What Really Matters
Food is integral part of the holidays, but remember to focus on family and friends, laughter and good times.
Eat Mindfully
– Don’t skip meals to save up for a big dinner; stick to your routine eating habits
– Snack before parties; don’t go out on an empty stomach
– Focus on slowing down and enjoying your food (put down your fork, chew slowly)
– Keep hydrated
Party Time
– Contribute a healthy dish
– Don’t stand next to the food table
– Buffets: wander around the food table first checking out the options, you will be less likely to overindulge while choosing the food you love
– Pick colorful food items
– Take 10 minutes before seconds: your stomach needs time to signal your brain that you’re full. Drink some water and recheck your appetite.

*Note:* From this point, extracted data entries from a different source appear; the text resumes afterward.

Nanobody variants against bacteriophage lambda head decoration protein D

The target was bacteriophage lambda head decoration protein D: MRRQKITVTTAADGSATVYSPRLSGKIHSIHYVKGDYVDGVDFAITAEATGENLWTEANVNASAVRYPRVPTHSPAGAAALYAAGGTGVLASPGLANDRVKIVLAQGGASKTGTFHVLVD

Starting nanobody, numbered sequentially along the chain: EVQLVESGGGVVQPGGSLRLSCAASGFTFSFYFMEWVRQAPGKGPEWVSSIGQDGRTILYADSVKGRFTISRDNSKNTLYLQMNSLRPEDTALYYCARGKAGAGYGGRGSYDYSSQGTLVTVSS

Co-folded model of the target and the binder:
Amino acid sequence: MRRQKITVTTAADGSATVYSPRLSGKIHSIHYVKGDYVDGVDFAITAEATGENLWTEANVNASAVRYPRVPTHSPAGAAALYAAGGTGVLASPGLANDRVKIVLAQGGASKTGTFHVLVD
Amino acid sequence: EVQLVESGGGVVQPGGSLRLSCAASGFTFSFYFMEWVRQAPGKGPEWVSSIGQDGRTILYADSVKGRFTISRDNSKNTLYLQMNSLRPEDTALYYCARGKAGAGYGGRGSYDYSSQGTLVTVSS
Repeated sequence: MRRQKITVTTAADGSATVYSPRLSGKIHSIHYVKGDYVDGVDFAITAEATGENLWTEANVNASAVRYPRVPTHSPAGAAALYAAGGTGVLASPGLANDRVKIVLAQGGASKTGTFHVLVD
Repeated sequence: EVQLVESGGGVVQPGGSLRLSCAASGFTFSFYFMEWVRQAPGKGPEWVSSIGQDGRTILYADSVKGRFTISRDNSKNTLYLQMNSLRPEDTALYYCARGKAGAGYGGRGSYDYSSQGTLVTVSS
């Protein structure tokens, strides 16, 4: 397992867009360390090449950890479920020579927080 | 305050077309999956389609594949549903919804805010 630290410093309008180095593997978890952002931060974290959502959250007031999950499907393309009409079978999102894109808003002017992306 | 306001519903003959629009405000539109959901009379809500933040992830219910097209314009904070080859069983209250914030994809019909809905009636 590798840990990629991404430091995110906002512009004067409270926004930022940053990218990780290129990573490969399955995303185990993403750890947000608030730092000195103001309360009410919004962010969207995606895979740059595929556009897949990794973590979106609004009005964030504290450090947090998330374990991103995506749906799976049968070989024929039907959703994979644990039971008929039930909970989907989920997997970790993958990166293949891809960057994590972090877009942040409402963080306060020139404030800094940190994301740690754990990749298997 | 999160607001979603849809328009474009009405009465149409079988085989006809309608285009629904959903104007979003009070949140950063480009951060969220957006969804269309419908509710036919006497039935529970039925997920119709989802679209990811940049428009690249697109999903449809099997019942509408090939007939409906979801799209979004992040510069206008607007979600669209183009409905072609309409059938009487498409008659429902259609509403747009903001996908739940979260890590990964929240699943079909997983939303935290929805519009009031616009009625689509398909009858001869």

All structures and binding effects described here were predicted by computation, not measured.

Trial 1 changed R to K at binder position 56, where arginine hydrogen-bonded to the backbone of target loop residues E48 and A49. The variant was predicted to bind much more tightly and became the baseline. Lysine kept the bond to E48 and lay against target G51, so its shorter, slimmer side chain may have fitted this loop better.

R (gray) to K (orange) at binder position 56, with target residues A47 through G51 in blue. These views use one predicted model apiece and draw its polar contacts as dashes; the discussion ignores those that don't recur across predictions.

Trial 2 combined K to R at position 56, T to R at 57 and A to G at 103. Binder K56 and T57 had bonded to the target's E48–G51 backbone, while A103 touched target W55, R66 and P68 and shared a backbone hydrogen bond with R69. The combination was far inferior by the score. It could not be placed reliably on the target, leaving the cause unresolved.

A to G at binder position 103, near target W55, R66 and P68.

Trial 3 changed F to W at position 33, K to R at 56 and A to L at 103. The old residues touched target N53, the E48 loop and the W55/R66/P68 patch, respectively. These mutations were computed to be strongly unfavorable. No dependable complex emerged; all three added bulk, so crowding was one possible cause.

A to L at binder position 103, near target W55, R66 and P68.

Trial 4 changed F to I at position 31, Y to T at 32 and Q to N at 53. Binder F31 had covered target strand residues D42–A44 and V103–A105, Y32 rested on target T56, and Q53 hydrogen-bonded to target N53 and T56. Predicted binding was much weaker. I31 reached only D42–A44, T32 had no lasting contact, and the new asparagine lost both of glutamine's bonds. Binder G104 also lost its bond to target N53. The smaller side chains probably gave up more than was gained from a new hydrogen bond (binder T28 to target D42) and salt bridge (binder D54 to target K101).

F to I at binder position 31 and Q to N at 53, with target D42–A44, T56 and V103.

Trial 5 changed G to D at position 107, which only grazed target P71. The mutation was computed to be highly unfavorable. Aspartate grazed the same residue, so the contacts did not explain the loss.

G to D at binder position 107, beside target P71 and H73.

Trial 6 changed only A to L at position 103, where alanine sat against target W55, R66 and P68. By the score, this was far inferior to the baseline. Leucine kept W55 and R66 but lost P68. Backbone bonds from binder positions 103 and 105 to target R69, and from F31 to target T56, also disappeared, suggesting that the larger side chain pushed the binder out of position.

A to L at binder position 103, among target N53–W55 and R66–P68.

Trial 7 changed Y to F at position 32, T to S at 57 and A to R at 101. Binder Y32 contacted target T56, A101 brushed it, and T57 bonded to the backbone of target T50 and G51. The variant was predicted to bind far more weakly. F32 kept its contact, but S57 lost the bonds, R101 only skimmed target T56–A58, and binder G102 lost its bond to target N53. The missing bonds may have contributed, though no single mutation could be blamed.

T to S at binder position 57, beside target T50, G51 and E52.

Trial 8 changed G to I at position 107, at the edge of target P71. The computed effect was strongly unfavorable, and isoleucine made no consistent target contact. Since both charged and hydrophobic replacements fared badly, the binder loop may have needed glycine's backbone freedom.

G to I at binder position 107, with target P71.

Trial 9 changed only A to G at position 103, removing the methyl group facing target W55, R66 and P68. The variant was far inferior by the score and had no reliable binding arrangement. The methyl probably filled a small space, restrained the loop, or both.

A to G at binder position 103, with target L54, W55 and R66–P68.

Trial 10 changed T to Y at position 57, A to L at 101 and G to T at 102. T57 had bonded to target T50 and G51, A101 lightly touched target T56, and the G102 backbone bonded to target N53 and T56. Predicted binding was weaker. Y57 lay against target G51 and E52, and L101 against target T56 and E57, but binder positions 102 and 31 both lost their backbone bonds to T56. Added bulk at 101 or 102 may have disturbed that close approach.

– Politely say no to food pushers
Choosing Drinks
– Water combats fatigue and helps you drink less caffeinated beverages
– Alcohol: avoid on an empty stomach, increases your appetite and diminishes ability to control what you eat, have a glass of water or juice flavored seltzer in between drinks
Your Health
– Keep energy up by reducing stress, staying hydrated, pacing yourself
– Exercise: Suggest dancing or a walk before the big meal, or between dinner and dessert
– Be conscious of vital nutrients. Vitamin C, magnesium, calcium, zinc, and B vitamins help body with stress
– Practice gratitude
– Slow it down and take time for yourself to relax
Don’t Overly Restrict
– Choose healthy portions and enjoy small splurges
– Savor seasonal treats
– It’s okay to indulge or overeat once in a while
– Stop the guilt.
And, just in case you forgot,
Don’t Shop Hungry – eat before you go shopping so scents of foods don’t tempt you to gobble up treats you don’t need
[In her retirement, CJ Austin continues to read, write, publish and share insights from her professional background (marriage and family therapy) with others. Contact: cjaustinauthor@gmail.com]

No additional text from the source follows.